During the interview, reports TechCrunch, Ballmer told the LinkedIn founder that the Android was “uncontrolled” and prone to malware.
Apple’s meanwhile was described as “highly priced” and “highly controlled”.
They’re not new arguments by any means, but it’s interesting that Ballmer felt strong enough to make them in such a public setting.
Despite sales of Microsoft’s Surface being less than spectacular, the inference is clear: in the OS version of Goldilocks, Windows is just right.
The Microsoft CEO reckons that his company’s products have been done exactly right and that, unlike its competitors, it’s worked closely with developers.
The Surface he said, fits perfectly in “both worlds — work and play”, He added that people playing with it for the first time often get that “Ooooh, Ooooh, Ooooh, I get it moment.”
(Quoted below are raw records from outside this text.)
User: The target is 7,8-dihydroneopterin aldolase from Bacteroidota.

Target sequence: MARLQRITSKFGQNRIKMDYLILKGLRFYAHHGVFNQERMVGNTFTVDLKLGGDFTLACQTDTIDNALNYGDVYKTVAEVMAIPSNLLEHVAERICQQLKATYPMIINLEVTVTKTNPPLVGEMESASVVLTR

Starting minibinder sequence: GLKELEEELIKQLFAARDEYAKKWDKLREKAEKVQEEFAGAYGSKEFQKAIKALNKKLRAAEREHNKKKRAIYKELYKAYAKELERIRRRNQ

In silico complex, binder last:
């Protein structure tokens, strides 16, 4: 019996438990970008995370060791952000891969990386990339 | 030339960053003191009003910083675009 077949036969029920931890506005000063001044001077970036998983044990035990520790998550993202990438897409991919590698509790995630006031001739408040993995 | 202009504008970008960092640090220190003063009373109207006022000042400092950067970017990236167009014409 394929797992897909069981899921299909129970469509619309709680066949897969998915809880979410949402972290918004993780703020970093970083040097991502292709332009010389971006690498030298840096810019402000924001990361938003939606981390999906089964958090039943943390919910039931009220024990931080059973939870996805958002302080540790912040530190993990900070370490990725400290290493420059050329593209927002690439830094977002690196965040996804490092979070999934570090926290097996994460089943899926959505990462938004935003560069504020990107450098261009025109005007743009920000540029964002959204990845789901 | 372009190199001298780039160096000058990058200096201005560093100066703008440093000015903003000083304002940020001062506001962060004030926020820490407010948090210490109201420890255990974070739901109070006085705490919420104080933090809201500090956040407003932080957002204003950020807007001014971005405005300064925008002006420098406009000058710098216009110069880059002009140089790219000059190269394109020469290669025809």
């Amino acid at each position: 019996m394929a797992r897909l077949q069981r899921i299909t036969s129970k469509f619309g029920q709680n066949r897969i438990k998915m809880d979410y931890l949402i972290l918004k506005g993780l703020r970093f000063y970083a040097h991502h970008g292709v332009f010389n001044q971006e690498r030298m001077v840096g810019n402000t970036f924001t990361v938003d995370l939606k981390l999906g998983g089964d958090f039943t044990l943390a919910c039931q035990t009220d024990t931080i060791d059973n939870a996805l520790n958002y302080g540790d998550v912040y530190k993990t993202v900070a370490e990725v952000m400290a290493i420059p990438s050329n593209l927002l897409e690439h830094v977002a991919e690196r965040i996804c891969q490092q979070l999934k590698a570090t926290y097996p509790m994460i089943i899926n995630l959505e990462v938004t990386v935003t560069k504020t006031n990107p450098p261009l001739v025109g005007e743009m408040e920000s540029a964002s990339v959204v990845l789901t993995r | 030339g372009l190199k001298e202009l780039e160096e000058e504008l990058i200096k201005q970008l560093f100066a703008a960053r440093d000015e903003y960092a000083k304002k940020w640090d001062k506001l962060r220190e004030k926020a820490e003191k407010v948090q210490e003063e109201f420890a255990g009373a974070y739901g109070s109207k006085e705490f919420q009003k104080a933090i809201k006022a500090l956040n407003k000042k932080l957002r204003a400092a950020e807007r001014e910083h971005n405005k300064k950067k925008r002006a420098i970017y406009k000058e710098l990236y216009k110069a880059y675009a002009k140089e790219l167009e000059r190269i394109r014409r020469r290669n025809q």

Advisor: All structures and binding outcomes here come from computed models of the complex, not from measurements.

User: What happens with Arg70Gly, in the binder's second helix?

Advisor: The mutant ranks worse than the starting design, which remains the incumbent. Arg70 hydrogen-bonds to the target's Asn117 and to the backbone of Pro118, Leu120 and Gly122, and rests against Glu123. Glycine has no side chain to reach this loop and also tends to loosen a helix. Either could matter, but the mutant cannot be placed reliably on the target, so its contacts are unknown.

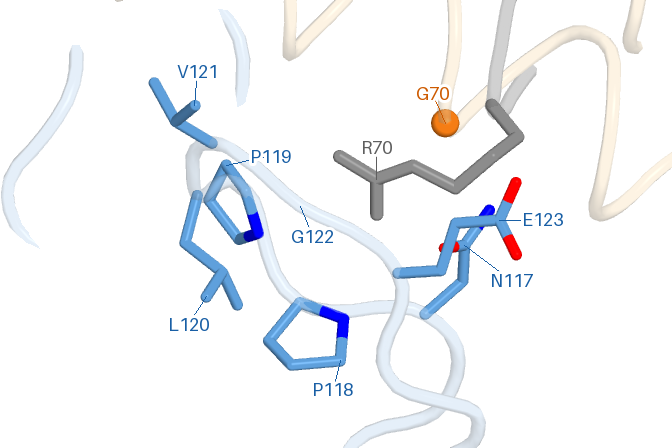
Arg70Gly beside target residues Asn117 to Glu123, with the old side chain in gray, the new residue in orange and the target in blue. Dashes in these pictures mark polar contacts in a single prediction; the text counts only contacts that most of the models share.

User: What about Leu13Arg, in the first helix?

Or, as he summarised it, in fully Crazy Eddie mode, “Wow, it just works!”
That he’s so eager to talk up Windows 8, and the devices running it, is just another indication of how important it is to Microsoft. We’ve spoken before about how it needs the OS to succeed, that it is something of a dice throw.
So far the dice seem to be rolling in its favour.
Ballmer said the tech giant is “happy with the spectacular start we got off to with Windows 8 and we’re always innovating, but from a strategy perspective we’re all in. We’re off to a very good start, and we have a great team.”
On the departure of Steven Sinofsky, the man who led the development of Windows 8, Ballmer said: “Sinofsky’s departure was his decision. We wish him well.”
Right that clears everything up then.
It;s also clear that Microsoft isn’t going to stop making hardware just because its partners don’t like it. “If we see an opportunity in the software/hardware seam, we’re going to take it,” Ballmer told Hoffman.